Posted by on March 6, 2011

I brought the 2TR from Cheshire in a tiny weather window at the end of November when the west side of the country was still virtually snow free. We loaded her up with thick snow on the ground. For four hours I dreamed of riding the Laverda to the rescue of snow-bound maidens on Bodmin Moor, but in fact I hardly saw another flake for 350 miles –  until, that is, the last 2 miles. Our lane was impassable for a van, and unloading a bike, on ice, in the dark, would have been folly. I left the Laverda tucked up overnight in my brother’s heated garage in town and rode her home through four inches of snow the very next day. I can’t say that that six mile ride taught me very much about my new steed, except for one thing: the gearing was way too low for an event like the LET, in which the plentiful off-road sections are connected by some very long road rides. The Cornwall start at Plusha, near Launceston, is 90 road miles from the Bridgwater collecting area. Revving the guts out of that lovely little bike at 50mph, hour after hour?; my mechanical sympathy just would not let me do it. Anyway, even a brief ride had revealed room to raise the gearing for the road without spoiling the bike’s off-road hill-climbing abilities.

The 2TR has a fully enclosed drive chain, which is a very good thing indeed, generally speaking. Tales of enclosed chains and sprockets blessed with immortality are legion in certain quarters. The picture shows it with the rearmost cover (for chain lubricating, retained by just two small screws) already removed. Enclosure does make an otherwise simple thing like checking/changing your gearing a bit more complicated though. But since the rear sprocket housing was clearly in need of some cosmetic TLC, disassembling the whole hub was hardly an extravagance.

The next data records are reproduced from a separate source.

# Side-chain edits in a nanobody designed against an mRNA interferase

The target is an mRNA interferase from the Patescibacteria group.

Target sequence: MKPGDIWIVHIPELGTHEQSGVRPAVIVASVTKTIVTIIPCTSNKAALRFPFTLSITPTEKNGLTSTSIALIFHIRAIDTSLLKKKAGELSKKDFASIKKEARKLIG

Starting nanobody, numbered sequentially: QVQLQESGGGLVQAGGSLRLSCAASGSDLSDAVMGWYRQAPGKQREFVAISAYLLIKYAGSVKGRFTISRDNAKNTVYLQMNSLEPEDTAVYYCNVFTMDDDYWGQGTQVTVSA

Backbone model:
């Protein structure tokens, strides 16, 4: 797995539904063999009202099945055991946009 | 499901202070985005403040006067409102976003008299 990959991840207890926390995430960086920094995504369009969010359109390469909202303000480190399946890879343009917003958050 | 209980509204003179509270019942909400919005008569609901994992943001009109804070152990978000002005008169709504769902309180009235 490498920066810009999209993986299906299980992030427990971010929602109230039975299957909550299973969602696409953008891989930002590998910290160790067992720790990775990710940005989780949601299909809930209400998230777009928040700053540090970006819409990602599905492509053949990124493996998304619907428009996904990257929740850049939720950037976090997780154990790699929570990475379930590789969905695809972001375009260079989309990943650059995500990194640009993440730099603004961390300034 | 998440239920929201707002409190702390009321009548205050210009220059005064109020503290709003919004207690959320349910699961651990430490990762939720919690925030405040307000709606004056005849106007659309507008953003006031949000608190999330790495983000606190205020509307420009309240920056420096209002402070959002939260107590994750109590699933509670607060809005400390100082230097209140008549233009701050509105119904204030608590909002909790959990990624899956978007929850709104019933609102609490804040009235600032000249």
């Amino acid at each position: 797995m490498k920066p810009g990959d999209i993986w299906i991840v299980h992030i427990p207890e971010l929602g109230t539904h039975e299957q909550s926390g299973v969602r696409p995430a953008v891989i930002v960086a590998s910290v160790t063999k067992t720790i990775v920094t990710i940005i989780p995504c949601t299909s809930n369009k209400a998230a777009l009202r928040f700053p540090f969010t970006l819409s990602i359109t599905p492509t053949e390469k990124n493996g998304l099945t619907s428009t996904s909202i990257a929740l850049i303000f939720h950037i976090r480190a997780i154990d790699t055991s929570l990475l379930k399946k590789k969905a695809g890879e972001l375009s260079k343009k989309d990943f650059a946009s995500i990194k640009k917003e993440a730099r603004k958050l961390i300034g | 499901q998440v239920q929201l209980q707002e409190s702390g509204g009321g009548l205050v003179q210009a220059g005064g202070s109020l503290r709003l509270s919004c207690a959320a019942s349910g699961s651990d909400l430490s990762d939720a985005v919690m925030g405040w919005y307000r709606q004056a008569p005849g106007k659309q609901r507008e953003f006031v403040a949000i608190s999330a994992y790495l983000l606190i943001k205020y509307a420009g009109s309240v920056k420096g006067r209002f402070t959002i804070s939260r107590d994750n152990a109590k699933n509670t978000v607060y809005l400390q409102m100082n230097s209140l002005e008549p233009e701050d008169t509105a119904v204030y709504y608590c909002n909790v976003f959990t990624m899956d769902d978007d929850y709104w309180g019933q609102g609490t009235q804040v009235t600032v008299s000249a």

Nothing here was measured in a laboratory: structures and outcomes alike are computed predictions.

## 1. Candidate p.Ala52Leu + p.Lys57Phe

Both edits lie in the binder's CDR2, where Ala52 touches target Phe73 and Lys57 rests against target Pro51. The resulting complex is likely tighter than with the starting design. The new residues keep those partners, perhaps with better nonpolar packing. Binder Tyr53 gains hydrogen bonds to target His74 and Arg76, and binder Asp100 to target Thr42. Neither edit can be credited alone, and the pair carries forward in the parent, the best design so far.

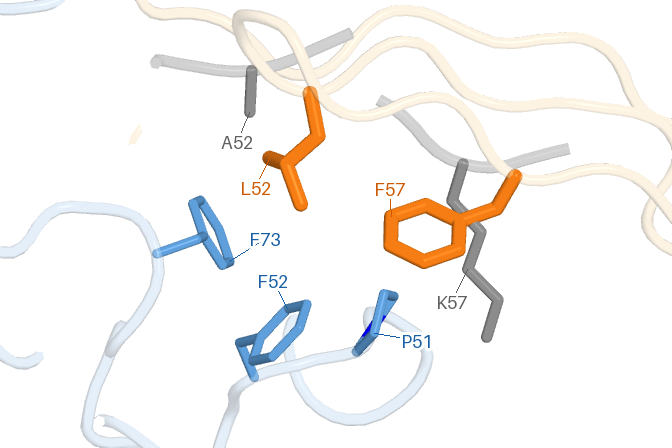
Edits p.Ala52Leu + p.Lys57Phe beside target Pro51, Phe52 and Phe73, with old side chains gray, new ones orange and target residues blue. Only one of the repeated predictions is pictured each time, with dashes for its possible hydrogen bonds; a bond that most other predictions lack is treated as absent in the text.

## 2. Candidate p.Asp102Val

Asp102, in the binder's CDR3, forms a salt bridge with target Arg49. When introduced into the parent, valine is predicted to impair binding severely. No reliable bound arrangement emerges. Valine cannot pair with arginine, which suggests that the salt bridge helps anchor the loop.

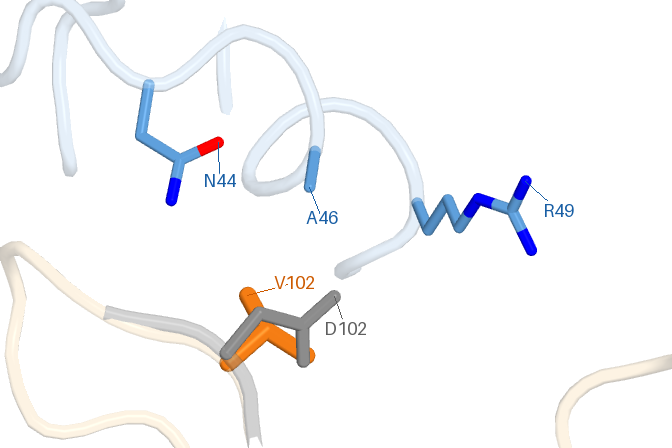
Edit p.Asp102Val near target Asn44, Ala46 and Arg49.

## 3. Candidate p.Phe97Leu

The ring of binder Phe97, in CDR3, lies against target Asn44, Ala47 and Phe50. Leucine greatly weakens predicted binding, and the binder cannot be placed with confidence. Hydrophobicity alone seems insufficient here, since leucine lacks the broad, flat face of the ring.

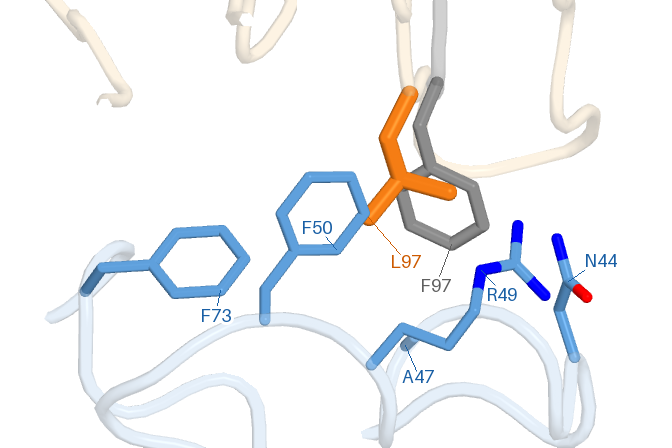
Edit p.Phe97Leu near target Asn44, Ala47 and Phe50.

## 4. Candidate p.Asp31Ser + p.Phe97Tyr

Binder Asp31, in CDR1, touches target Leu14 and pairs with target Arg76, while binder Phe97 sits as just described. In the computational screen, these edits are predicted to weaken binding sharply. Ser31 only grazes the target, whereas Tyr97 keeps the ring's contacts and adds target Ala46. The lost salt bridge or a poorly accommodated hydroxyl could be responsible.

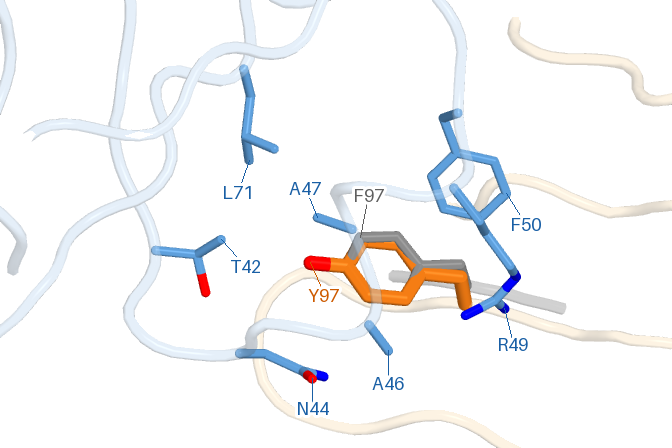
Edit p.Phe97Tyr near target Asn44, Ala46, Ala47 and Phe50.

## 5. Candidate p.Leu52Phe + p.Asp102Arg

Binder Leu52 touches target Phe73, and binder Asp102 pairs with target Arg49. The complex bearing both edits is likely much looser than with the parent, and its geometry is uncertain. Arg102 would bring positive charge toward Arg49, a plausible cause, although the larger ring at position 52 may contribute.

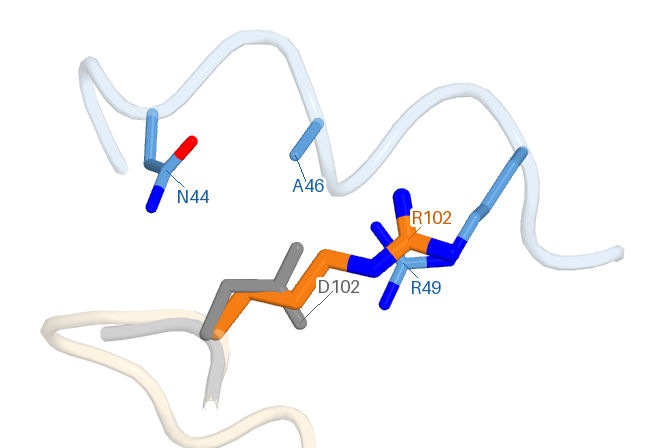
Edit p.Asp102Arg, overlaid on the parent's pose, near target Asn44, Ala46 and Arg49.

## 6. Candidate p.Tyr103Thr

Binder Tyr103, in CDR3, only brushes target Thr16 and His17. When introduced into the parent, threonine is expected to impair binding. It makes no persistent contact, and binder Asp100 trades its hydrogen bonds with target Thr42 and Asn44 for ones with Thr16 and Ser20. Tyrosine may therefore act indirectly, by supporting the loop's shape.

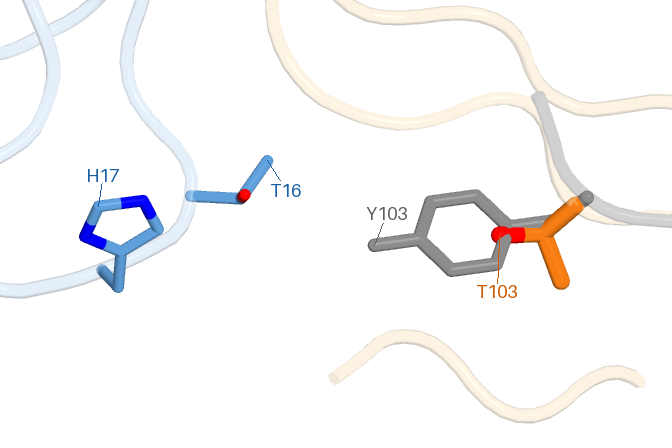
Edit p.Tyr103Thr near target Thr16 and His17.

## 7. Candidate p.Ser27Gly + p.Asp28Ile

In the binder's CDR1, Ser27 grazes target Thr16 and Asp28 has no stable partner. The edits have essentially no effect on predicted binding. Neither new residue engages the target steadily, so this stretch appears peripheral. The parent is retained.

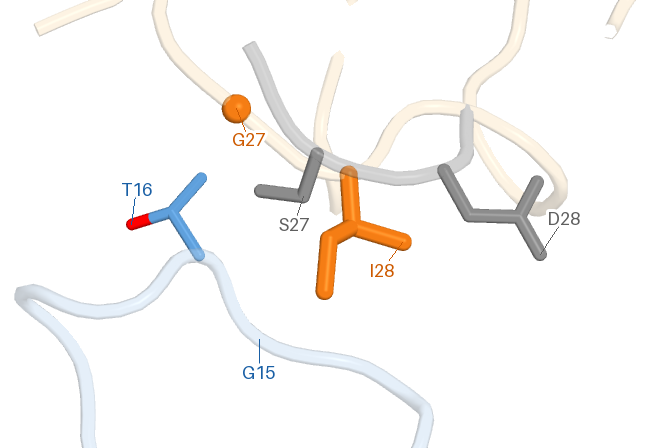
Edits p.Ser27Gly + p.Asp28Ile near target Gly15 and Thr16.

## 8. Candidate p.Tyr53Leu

The handbook reveals that 2TR gearing options are many – 13, 14 or 15 teeth at the gearbox; 38-45 at the rear – but the standard combination is 14/40. Laverda Club specialists will tell you that a 15-tooth gearbox sprocket will do damage to your casings in the end. I am not about to test this lore (yet), so it’s a 14 on the front for me. Turning to the rear (so to speak), I find a 41! A tooth lower than standard. So I ordered a 38 from the ever-helpful Jane at Sprockets Unlimited, and up it turned in half the quoted fortnight.